Carregam vidas cujas histórias colecionam fracassos em relacionamentos afetivos e sociais. Nas gavetas, não há lembranças, nem fotos, nem sequer aquele brinquedo da infância. Não guardam em suas caixas os papeis de bala, os ingressos daquele primeiro show a dois, a rolha do vinho tomado na data comemorativa, tampouco as roupinhas do batizado.
Não, não estamos mais ensinando nossos descendentes a fazer sua história, que dura menos de cem anos, de forma anônima. Não damos mais valor algum àquele móvel de madeira maciça que foi da nossa avó.

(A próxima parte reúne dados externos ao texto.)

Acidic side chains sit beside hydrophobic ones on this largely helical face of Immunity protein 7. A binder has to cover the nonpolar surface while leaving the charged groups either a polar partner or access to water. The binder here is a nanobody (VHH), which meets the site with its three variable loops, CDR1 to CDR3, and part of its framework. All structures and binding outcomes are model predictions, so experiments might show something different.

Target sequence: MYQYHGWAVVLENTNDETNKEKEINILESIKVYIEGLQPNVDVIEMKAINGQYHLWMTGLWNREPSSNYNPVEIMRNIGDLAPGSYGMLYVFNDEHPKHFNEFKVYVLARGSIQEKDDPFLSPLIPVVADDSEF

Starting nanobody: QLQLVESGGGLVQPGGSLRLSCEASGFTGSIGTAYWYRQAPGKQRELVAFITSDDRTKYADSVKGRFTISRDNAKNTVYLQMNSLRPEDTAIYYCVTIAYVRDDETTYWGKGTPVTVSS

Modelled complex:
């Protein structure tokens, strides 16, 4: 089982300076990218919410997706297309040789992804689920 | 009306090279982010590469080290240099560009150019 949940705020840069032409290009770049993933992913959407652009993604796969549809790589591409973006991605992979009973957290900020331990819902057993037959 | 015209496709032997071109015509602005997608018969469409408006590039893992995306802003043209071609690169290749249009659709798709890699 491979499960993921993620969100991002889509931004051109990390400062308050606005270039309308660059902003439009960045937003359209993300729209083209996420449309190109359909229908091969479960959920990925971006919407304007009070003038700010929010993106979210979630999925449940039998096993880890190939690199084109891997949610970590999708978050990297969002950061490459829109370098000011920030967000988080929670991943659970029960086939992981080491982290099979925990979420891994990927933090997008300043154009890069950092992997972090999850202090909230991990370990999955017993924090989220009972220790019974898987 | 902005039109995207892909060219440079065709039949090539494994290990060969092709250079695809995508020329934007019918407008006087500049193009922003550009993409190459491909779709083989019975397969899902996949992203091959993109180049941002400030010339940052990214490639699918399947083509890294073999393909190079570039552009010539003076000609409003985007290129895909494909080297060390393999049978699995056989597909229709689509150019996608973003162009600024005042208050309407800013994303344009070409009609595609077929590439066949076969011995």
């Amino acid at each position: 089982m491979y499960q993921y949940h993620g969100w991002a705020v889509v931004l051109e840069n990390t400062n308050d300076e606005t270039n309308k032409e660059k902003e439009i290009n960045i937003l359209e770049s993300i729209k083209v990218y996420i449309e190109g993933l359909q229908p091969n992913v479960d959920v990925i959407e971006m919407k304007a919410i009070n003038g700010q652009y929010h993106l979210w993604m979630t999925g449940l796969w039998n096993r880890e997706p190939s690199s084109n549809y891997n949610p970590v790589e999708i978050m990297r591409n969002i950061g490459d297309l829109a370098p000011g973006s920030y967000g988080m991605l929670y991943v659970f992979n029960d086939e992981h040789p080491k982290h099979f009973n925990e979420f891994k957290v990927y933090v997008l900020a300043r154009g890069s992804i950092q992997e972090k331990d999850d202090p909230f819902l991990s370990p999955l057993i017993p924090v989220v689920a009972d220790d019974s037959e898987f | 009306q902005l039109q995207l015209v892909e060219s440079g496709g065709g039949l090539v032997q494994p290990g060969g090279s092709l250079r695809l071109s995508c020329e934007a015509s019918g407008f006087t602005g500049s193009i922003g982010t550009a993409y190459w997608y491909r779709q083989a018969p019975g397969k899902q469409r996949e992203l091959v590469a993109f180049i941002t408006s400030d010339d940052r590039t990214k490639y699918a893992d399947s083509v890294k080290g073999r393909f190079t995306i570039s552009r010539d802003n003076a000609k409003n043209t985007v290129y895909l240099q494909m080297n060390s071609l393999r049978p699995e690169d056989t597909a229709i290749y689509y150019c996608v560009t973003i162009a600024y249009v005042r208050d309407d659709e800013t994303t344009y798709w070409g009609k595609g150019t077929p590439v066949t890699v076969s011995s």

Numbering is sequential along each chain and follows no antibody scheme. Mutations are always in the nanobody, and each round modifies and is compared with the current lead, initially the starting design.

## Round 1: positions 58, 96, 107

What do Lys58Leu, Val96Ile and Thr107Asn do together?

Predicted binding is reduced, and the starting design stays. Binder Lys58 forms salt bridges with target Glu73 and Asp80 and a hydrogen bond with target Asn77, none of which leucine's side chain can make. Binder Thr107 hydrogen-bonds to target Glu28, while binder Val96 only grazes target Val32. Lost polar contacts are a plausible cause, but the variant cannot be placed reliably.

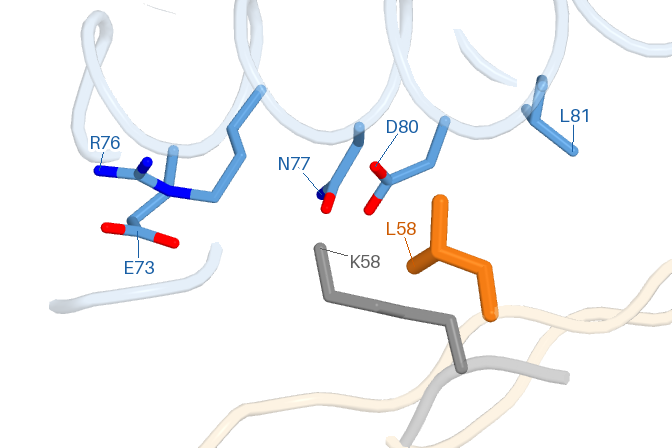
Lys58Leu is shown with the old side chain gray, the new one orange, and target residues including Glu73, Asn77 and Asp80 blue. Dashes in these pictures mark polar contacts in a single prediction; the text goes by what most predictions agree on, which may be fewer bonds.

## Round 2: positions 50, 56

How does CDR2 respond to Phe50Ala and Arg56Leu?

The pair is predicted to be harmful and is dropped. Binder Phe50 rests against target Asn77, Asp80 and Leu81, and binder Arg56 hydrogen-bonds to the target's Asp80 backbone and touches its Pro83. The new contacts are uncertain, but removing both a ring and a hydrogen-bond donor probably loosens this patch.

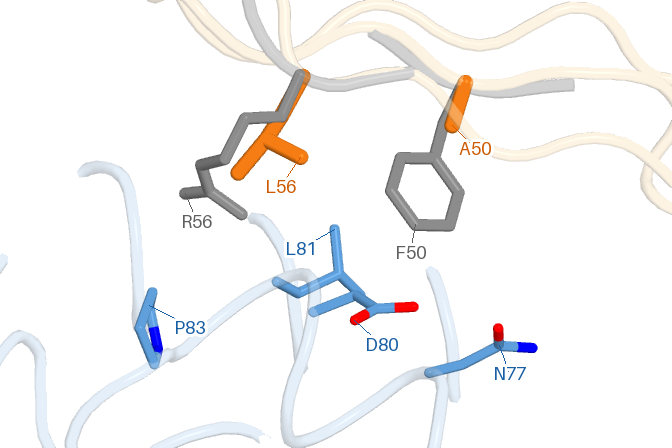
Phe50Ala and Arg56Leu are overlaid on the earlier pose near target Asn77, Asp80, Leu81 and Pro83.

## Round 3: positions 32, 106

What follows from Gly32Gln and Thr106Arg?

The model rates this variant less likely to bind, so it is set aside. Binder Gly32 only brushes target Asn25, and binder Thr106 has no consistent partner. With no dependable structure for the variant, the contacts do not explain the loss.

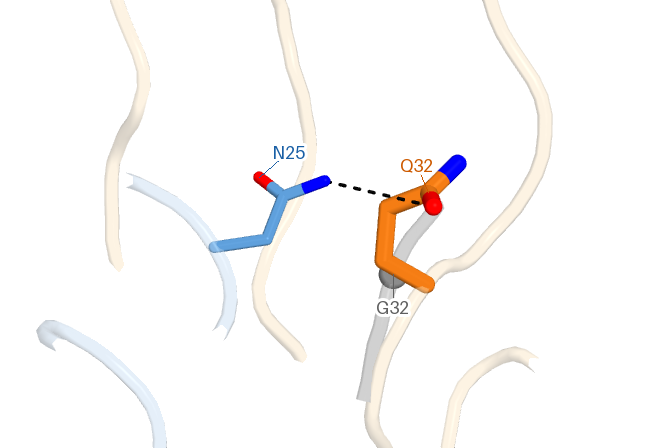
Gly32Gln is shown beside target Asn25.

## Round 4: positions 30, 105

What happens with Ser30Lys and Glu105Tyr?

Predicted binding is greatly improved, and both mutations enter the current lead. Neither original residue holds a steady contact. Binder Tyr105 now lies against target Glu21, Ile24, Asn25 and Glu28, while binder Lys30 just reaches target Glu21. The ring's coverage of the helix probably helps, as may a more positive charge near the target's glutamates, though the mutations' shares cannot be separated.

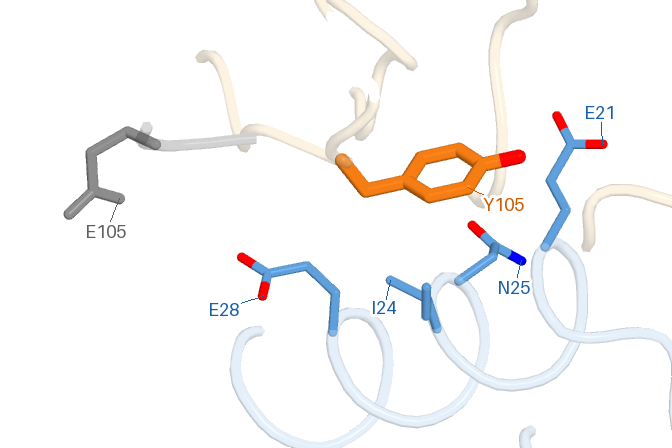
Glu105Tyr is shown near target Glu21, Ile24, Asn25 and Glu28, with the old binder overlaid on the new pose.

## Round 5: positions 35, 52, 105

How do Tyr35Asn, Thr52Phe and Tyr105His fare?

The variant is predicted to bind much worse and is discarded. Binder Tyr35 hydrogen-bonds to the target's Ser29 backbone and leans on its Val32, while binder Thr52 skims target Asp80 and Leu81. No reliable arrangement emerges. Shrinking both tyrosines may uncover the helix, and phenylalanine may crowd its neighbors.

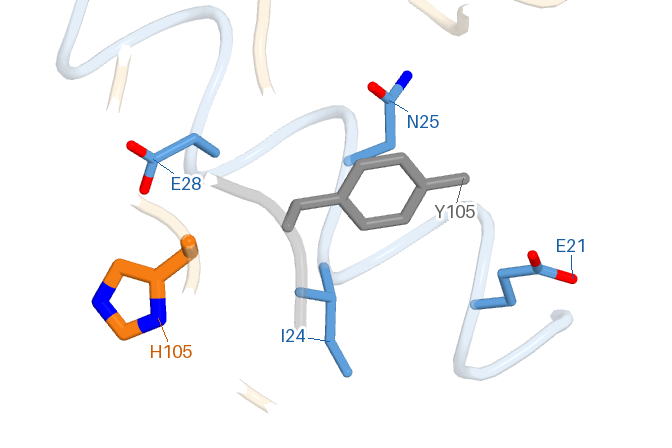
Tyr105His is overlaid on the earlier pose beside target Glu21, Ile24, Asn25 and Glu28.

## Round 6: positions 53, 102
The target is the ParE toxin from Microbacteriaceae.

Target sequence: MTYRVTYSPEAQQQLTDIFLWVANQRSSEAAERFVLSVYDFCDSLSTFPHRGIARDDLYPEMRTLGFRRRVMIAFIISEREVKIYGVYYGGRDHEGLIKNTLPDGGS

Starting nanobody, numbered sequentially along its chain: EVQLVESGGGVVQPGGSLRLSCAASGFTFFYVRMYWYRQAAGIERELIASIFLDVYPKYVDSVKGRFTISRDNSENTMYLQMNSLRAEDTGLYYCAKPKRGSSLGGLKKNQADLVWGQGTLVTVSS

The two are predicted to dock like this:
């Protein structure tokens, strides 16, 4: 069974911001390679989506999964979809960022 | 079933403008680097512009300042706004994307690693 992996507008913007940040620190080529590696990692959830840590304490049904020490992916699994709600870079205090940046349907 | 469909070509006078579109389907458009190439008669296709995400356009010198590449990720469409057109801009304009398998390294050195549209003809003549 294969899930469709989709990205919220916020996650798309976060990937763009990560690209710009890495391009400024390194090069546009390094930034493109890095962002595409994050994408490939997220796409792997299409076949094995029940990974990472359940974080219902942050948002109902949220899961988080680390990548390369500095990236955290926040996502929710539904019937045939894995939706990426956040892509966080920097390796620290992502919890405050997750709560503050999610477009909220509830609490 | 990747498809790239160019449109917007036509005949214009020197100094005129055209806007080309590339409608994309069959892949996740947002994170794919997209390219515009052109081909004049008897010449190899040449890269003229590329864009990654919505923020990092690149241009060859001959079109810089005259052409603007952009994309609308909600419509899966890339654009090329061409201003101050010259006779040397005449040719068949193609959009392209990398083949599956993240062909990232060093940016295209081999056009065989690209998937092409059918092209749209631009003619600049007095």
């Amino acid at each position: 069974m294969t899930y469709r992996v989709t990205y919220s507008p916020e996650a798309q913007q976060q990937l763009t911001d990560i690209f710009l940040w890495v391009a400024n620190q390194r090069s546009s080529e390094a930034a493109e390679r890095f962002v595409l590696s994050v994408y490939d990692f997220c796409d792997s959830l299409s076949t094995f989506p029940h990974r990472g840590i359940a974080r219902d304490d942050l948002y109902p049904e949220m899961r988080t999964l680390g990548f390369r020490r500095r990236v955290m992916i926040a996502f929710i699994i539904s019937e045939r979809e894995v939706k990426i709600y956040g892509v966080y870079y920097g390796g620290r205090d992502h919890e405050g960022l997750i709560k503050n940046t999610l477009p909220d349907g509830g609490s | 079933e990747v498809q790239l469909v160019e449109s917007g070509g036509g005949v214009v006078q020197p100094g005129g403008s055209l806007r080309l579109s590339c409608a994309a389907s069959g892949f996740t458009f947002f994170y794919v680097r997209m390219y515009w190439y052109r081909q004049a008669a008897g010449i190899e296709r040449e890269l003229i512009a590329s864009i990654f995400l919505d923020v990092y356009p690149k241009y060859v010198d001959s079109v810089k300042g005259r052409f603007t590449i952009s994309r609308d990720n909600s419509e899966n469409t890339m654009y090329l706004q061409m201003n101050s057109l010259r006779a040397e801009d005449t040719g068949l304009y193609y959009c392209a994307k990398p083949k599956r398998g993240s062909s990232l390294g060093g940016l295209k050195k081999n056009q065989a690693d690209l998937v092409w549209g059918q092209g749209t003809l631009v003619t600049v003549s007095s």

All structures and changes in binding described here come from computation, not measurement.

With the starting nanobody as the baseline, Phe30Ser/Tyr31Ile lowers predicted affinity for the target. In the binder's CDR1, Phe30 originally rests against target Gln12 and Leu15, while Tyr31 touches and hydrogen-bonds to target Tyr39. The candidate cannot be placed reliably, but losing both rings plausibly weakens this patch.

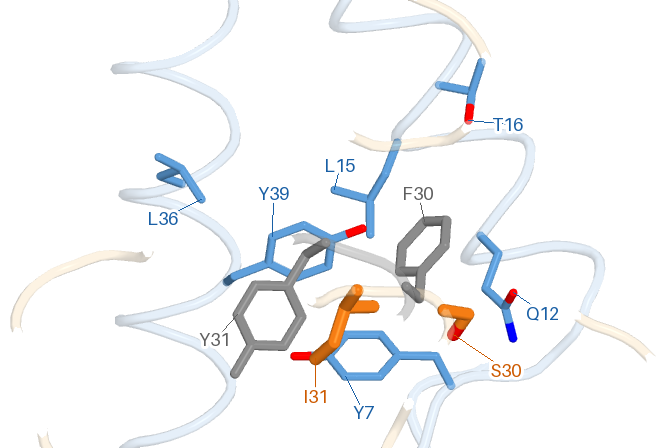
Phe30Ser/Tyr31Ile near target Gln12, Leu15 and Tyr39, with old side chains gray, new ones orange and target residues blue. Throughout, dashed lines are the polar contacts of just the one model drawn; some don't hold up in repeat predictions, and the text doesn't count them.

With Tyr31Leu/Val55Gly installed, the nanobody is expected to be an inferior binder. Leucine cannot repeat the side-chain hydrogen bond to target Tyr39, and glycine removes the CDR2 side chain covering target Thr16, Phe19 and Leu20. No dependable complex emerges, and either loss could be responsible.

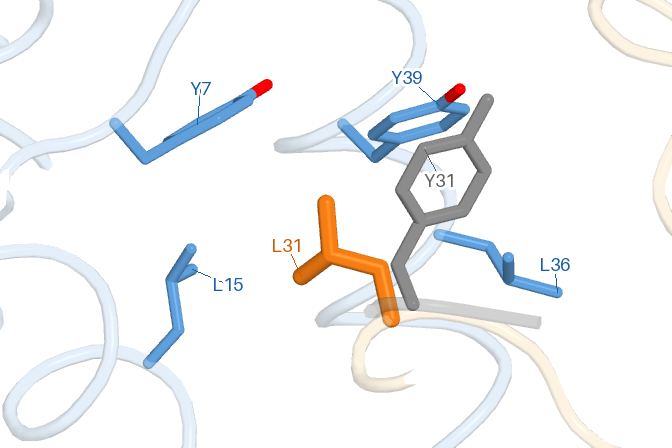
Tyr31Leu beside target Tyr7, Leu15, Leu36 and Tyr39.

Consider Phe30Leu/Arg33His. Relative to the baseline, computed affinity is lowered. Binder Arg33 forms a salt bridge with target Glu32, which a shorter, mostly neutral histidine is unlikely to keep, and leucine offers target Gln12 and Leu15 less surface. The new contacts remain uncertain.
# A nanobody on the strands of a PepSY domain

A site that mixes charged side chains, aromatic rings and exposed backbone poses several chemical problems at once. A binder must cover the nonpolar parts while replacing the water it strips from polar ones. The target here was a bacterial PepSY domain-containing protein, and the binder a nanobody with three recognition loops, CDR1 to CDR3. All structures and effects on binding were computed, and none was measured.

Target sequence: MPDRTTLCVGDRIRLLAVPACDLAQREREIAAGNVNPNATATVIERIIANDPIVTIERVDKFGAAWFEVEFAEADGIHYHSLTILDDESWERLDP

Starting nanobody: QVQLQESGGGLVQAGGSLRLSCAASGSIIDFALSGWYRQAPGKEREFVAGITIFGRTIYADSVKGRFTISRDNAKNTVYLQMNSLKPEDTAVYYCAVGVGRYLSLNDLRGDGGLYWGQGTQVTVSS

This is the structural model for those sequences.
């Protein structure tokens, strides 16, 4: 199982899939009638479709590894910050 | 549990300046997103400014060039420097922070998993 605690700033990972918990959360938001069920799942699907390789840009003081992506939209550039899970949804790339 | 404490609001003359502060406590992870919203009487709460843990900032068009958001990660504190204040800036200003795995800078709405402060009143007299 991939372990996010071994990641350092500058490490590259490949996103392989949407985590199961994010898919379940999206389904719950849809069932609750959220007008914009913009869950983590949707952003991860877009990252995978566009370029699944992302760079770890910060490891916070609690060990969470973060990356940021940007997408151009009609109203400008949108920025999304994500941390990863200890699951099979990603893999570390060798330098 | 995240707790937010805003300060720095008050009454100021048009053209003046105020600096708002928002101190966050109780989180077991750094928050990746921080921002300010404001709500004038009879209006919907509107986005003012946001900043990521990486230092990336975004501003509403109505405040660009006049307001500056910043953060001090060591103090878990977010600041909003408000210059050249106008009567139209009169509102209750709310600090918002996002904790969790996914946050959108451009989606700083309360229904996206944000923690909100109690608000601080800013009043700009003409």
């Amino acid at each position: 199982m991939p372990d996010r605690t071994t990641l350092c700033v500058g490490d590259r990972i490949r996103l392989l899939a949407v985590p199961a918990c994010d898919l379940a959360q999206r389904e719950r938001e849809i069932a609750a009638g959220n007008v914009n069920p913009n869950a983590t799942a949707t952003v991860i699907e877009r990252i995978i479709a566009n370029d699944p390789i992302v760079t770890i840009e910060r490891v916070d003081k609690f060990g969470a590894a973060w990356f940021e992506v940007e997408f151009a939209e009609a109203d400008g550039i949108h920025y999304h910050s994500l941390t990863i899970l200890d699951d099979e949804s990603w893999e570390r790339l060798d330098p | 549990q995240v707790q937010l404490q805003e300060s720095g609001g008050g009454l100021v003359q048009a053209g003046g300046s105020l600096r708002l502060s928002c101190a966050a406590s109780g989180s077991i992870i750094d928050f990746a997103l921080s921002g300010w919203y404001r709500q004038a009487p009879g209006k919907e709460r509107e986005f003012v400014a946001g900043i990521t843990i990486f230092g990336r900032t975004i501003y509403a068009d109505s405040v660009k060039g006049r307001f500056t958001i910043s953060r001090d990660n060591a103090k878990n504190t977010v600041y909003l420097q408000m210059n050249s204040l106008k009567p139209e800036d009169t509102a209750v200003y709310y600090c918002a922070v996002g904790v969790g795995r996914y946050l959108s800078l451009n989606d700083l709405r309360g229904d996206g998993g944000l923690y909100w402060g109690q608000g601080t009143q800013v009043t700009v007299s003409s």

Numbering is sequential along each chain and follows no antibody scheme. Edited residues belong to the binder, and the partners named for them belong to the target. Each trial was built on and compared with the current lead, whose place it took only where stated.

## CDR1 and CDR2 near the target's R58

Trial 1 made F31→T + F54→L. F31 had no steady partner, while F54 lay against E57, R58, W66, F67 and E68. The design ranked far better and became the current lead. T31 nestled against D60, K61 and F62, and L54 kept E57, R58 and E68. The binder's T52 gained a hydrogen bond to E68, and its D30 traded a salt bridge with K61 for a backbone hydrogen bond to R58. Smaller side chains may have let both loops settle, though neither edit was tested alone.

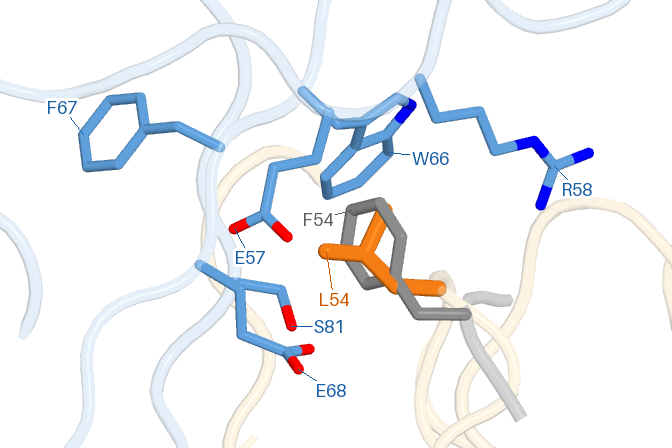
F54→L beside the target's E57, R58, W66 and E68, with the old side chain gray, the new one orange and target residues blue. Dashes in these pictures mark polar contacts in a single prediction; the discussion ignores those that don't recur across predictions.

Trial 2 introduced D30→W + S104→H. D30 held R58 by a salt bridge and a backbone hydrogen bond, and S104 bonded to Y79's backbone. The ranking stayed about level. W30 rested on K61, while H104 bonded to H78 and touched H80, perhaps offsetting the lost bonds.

Hoje em dia, “tornou-se bonito ser feio”. O que vale é gritar para alimentar o ego, seja em discurso raso e agressivo, em selfie carregado de filtros, ou em carreiras profissionais belíssimas que tentam esconder os buracos do nosso fracasso como gente.
E, lá no final, quem irá estar ao seu lado? Quem ouvirá sua lucidez ou seus devaneios senis? Quem estará ao seu lado para se lembrar dos momentos passados? Quem ouvirá cem vezes a mesma história? Quem você conheceu? Quem você amou? Quem te ama?
A vida começa e termina na família; se você não tem uma, construa-a e caminhe com ela até o fim.